▸ AIM OF THE TASK
Exercise in exact copying: restate word for word only the lines below from the one containing "## 6. Position 28" through the one containing "Binder M50 still", omitting any pictures.

▸ SUPPLIED DATA
*** Begin section ***
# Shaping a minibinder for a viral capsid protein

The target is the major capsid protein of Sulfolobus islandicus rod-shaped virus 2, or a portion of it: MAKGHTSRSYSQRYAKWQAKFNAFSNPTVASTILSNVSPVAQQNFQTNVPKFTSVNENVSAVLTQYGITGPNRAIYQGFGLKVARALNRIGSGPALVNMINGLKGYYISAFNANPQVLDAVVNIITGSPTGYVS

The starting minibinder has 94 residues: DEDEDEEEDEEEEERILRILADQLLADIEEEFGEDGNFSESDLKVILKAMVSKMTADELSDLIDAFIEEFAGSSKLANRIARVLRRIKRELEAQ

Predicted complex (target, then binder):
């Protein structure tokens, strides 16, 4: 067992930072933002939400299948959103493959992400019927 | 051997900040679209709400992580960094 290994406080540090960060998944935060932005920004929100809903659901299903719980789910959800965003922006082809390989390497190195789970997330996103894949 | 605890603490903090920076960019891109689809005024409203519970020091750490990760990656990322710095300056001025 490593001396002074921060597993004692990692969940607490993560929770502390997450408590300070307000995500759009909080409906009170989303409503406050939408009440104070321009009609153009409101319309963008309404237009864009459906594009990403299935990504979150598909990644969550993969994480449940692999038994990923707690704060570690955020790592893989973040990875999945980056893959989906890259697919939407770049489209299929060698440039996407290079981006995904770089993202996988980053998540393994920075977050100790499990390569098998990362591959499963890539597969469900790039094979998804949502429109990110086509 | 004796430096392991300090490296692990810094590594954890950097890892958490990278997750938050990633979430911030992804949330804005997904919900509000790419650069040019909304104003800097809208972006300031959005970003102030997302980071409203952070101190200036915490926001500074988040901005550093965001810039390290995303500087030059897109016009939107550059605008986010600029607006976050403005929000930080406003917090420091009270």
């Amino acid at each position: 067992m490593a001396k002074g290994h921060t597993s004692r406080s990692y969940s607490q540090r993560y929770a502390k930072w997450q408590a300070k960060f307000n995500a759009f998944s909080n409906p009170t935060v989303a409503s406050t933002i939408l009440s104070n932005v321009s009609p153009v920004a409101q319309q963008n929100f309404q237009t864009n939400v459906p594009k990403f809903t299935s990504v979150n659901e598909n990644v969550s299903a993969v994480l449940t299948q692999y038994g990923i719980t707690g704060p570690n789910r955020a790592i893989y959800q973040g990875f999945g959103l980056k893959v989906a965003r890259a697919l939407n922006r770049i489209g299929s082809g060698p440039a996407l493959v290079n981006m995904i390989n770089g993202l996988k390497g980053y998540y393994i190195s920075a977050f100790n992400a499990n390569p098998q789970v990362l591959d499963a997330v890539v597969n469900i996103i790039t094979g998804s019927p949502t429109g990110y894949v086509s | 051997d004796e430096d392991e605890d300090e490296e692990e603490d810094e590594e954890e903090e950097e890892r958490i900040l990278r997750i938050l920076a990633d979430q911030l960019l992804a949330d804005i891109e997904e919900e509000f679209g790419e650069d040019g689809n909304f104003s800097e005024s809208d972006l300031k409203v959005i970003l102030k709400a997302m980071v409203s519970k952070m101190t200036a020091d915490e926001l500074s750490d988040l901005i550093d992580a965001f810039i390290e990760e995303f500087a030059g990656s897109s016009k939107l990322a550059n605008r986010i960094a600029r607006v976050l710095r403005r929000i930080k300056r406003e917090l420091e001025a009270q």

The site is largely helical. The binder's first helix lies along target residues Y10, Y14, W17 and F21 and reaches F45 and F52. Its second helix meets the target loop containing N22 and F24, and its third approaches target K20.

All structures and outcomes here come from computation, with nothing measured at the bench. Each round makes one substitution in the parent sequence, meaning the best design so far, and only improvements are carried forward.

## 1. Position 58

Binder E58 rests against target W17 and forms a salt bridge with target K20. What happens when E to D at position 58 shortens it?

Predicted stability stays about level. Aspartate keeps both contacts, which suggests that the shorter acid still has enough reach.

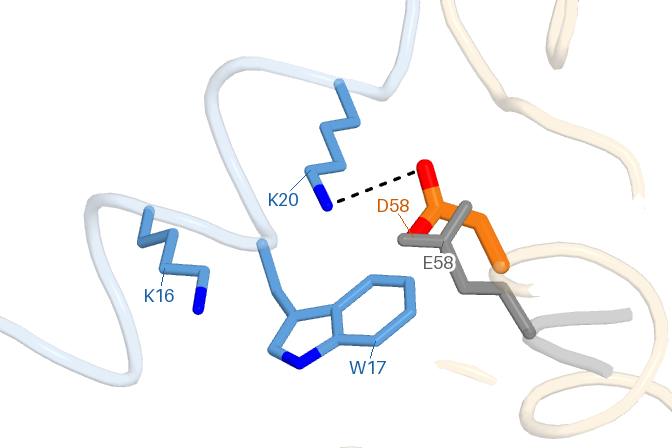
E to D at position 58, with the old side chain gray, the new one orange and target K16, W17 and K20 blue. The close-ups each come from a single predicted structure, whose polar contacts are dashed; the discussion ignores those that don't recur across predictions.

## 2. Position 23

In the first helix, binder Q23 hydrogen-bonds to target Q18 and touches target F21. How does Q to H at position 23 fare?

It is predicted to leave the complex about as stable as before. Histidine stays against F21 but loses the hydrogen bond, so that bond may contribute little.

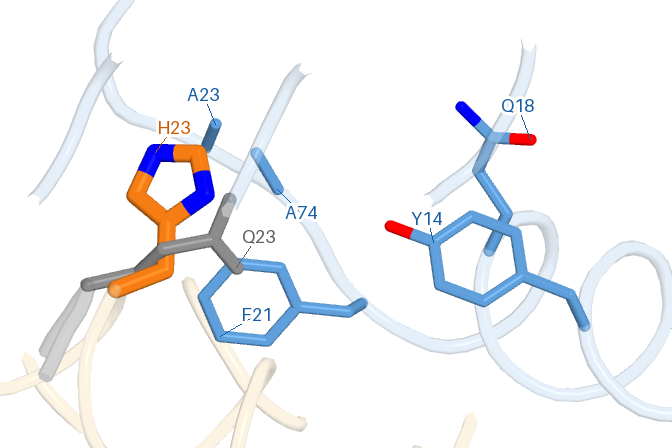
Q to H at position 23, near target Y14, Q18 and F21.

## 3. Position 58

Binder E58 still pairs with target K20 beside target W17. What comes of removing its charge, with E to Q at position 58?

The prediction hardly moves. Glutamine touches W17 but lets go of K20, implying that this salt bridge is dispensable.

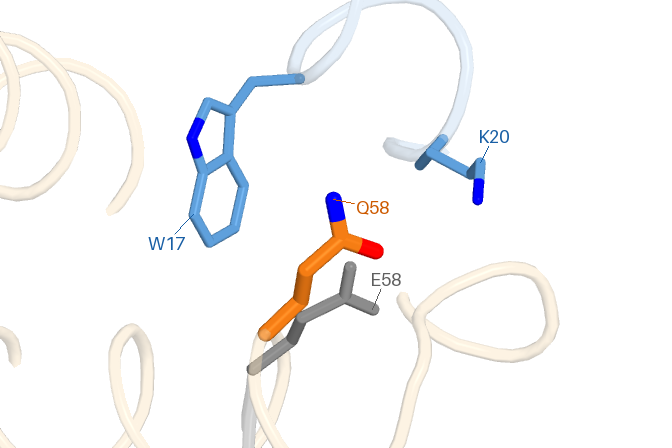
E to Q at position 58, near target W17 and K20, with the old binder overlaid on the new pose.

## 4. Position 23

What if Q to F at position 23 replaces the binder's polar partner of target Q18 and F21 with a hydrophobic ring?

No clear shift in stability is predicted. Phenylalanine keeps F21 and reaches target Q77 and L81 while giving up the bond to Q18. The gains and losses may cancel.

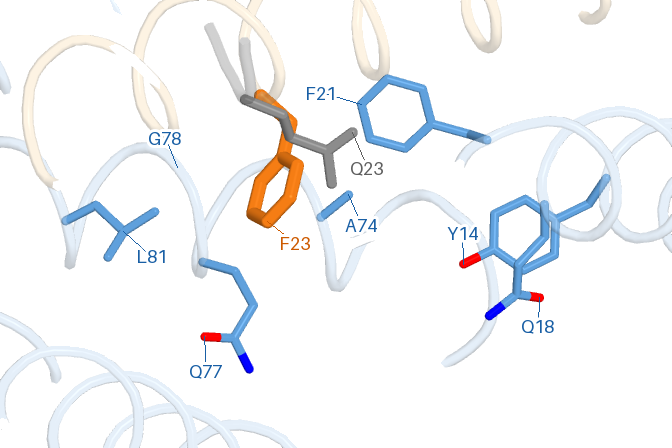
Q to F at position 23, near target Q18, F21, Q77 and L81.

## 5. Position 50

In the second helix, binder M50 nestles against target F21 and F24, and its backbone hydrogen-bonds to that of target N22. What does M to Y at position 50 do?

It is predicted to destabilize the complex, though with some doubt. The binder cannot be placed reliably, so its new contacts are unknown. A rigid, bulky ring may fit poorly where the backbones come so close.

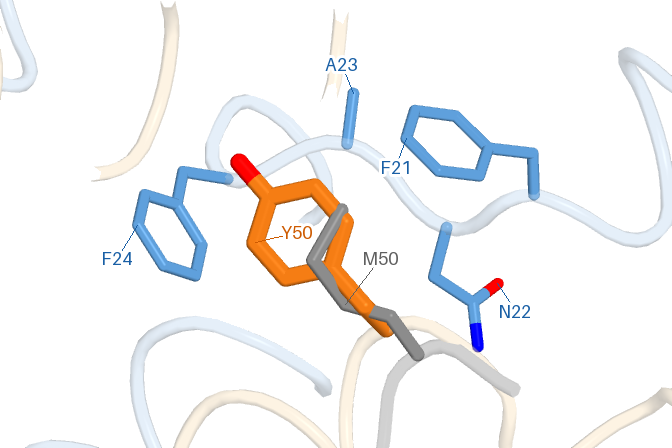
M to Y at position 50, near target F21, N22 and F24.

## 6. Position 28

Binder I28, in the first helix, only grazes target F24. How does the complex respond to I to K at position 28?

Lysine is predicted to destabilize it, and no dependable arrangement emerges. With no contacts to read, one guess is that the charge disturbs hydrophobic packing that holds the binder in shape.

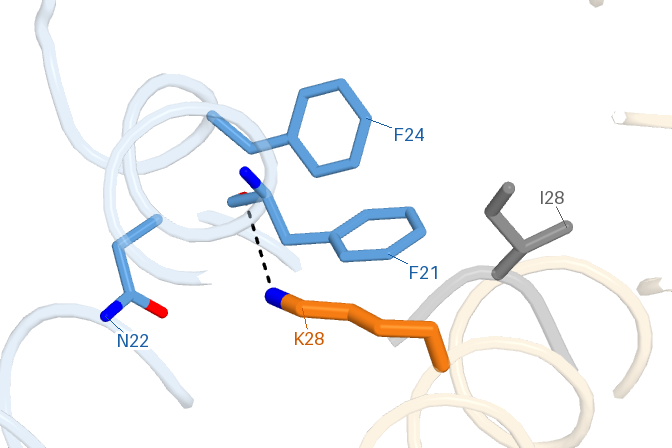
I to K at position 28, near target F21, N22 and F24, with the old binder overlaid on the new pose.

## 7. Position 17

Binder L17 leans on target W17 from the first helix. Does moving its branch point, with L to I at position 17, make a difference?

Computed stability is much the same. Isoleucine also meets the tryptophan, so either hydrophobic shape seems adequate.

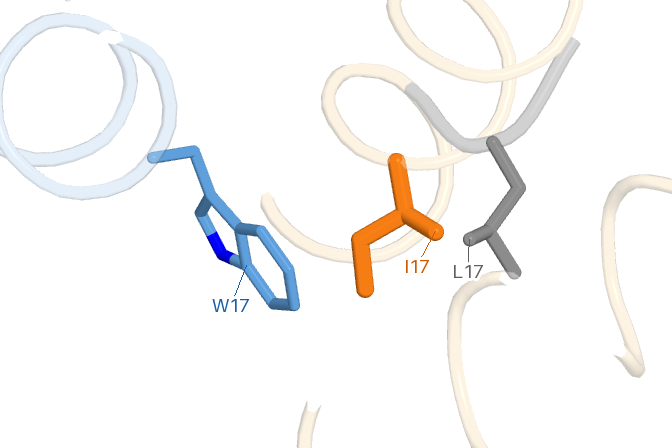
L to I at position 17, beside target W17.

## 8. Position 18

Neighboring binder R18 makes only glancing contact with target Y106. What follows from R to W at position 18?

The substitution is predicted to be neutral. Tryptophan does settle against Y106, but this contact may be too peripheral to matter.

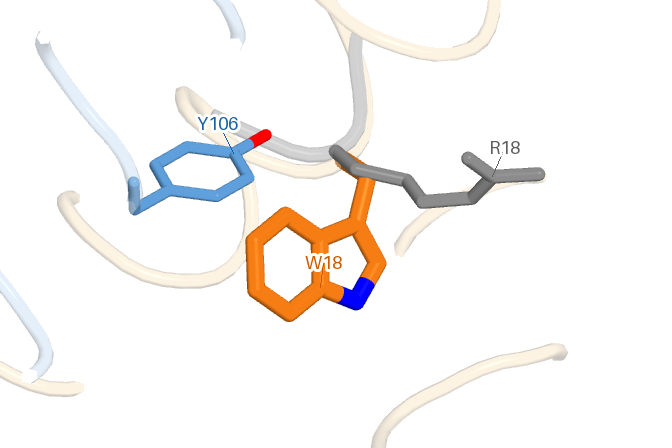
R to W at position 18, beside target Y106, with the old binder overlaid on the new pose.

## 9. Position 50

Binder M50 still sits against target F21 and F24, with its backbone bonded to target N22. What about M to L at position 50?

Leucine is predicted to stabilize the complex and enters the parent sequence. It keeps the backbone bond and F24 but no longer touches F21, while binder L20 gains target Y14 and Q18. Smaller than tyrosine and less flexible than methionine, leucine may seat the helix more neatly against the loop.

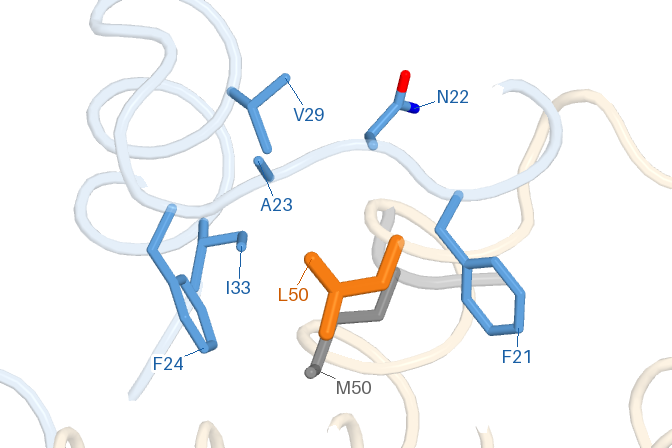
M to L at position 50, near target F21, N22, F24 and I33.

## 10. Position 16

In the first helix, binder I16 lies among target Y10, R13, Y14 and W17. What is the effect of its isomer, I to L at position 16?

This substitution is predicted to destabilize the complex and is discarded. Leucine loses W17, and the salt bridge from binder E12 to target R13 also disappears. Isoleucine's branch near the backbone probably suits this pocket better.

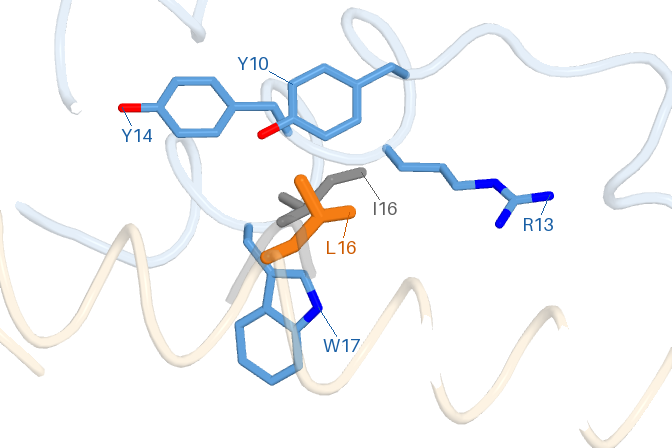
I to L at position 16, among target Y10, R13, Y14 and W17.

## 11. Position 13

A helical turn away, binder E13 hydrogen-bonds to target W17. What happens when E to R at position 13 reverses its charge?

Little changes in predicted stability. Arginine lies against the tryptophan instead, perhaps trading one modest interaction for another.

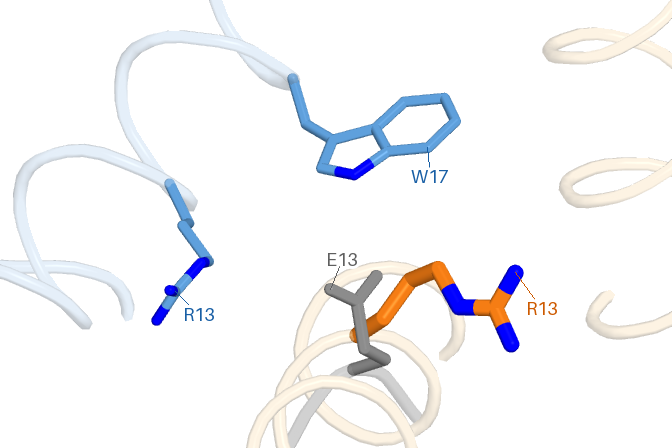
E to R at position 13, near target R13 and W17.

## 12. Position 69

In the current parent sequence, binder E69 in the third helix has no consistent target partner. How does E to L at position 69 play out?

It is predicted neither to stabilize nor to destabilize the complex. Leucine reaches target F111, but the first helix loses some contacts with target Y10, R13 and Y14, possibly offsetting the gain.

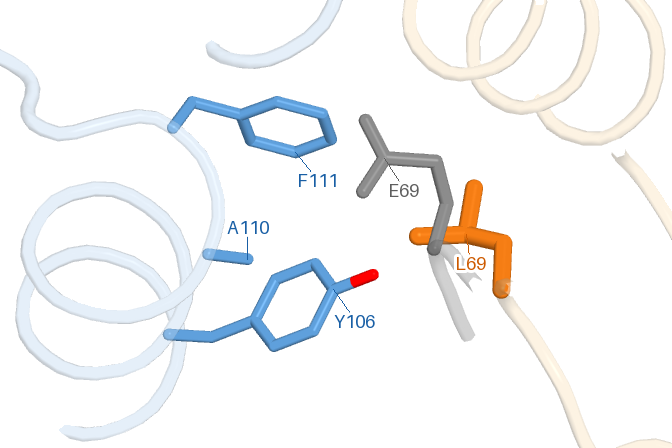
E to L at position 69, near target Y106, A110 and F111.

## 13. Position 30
*** End section ***
▸ EXPECTED ANSWER
## 6. Position 28

Binder I28, in the first helix, only grazes target F24. How does the complex respond to I to K at position 28?

Lysine is predicted to destabilize it, and no dependable arrangement emerges. With no contacts to read, one guess is that the charge disturbs hydrophobic packing that holds the binder in shape.

I to K at position 28, near target F21, N22 and F24, with the old binder overlaid on the new pose.

## 7. Position 17

Binder L17 leans on target W17 from the first helix. Does moving its branch point, with L to I at position 17, make a difference?

Computed stability is much the same. Isoleucine also meets the tryptophan, so either hydrophobic shape seems adequate.

L to I at position 17, beside target W17.

## 8. Position 18

Neighboring binder R18 makes only glancing contact with target Y106. What follows from R to W at position 18?

The substitution is predicted to be neutral. Tryptophan does settle against Y106, but this contact may be too peripheral to matter.

R to W at position 18, beside target Y106, with the old binder overlaid on the new pose.

## 9. Position 50

Binder M50 still sits against target F21 and F24, with its backbone bonded to target N22. What about M to L at position 50?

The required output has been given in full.